1-2 days after the procedure, activity restriction and home life are recommended. Absolute bed rest is not required. For travel and sexuality, it is generally appropriate to avoid 1-2 weeks. However, opinions can be obtained from the doctor who applied the intervention.

Chorion Villus Biopsy

The cells of the fetus and the chorionic villus cells, which make up the content of the placenta, originate from the same progenitor cells. Therefore, their genetic structure is completely common. Due to this feature, it can be applied very early in determining the number and structure of chorion villus material chromosome taken from the placenta and diagnosing diseases such as cystic fibrosis, median anemia and single gene diseases known in the family and effective results can be obtained.

It can be applied from the 11th week of pregnancy. Since it facilitates early diagnosis, it provides great comfort in terms of timing.

Technical application; It can be performed in the hospital or office environment as stated in amniocentesis and cordocentesis, but does not require operating room conditions. First of all, a detailed ultrasonography is performed on the woman. Details of the fetus that can be seen this week are evaluated. Amniotic fluid amount and placement of the placenta are determined. Before the procedure, the abdominal area of the woman to be invasive will be cleaned with disinfectant. Accompanied by ultrasonography, 10-30 mg of chorion villus sample is taken from the abdomen by entering the placenta. The procedure takes 30-60 seconds and does not require anesthesia.

Absolute bed rest or hospitalization is not required after the procedure. Low-paced home life is sufficient for up to 3 days. It would be appropriate to avoid sexuality and travel for 1-2 weeks.

After chorion vills biopsy, cordocentesis may be required with 1% probability of obtaining fetal cells with amniocentesis or needing a blood sample from the fetus.

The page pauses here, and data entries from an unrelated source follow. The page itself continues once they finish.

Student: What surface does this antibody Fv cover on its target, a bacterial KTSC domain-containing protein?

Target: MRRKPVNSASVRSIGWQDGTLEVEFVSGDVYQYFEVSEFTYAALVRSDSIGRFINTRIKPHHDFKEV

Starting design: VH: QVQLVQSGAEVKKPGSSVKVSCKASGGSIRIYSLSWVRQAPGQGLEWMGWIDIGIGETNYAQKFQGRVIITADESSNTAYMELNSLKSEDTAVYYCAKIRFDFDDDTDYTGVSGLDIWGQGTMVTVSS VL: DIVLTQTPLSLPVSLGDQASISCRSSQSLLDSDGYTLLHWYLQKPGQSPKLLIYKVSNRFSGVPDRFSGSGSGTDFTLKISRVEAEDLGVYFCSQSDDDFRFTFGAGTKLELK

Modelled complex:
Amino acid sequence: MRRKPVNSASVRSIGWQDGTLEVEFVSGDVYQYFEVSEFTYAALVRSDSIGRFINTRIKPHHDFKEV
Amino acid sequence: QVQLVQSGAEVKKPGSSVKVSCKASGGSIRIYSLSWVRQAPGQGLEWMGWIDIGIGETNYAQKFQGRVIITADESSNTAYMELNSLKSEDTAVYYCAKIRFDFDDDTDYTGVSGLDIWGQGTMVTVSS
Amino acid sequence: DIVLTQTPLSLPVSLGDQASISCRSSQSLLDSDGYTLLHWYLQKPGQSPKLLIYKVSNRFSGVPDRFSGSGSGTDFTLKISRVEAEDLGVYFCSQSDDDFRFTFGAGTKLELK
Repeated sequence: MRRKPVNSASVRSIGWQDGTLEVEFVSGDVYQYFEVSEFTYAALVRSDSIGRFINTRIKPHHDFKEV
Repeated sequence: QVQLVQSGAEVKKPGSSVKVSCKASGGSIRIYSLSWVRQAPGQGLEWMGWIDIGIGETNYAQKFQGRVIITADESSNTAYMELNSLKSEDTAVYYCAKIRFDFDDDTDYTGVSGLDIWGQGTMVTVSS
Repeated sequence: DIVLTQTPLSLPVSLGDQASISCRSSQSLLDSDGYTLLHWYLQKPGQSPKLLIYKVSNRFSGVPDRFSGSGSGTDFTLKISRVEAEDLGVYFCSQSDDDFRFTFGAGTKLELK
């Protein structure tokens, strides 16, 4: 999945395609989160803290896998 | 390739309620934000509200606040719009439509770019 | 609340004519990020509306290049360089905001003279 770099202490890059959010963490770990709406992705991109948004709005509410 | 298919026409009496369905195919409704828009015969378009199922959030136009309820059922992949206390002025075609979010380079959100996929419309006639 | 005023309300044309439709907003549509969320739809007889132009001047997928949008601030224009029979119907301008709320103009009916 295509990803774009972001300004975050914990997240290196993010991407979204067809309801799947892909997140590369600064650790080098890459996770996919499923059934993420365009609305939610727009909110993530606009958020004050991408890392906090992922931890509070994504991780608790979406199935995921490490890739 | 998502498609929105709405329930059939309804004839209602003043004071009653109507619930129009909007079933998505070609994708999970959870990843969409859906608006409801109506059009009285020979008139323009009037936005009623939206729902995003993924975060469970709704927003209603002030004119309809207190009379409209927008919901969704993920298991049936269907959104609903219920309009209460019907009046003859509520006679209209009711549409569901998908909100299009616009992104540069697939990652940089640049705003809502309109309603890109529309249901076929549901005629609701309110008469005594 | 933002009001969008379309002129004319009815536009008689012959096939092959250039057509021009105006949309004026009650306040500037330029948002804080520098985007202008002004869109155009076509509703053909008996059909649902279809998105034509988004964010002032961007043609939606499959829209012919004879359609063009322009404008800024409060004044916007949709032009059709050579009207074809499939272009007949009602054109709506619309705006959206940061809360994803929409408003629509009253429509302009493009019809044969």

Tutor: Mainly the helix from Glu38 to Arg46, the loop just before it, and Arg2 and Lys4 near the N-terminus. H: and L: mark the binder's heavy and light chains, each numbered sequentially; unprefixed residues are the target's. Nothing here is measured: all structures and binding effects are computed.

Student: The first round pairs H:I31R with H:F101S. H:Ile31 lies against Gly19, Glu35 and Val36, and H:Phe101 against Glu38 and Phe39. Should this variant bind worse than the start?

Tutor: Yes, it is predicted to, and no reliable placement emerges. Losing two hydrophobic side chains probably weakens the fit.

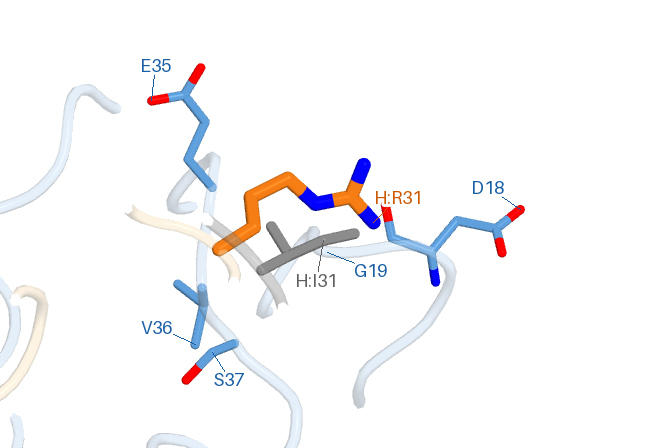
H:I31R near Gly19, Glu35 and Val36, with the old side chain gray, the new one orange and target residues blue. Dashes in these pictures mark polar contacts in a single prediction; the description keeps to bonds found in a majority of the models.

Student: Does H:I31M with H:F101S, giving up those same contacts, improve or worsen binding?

The probability of pregnancy loss is 1%. It should always be kept in mind that there is a possibility of spontaneous (spontaneous) pregnancy loss during early pregnancy weeks due to natural selection or other reasons. Bleeding to the back of the placenta or the uterine wall during the procedure and infection can be the cause of miscarriage.

There may be a short term amniotic fluid leak (water coming) after the procedure. It will most likely regress spontaneously. Bleeding is also very rare and usually stops spontaneously. The pain is also usually mild and stops with a single dose of paracetamol. However, in case of severe pain, the physician must be informed.

If infection develops after chorionic villus biopsy, pregnancy should be terminated. However, this situation is extremely rare.

Blood accumulation (hematoma) in the mother’s abdominal wall may rarely develop. However, it resolves spontaneously and has no clinical significance.

Maternal death is very rare and rare cases have been reported worldwide.

If the couple has Rh incompatibility, anti-D should be applied after the procedure. If the mother’s blood group is Rh negative and the fetus is Rh positive, the mother will be able to pass Rh positive blood cell to the mother, and the mother will develop an antibody, and the clinical consequences of Rh incompatibility will be encountered in the fetus in the current pregnancy, more likely in the subsequent pregnancies. With Anti-D application, this risk is eliminated.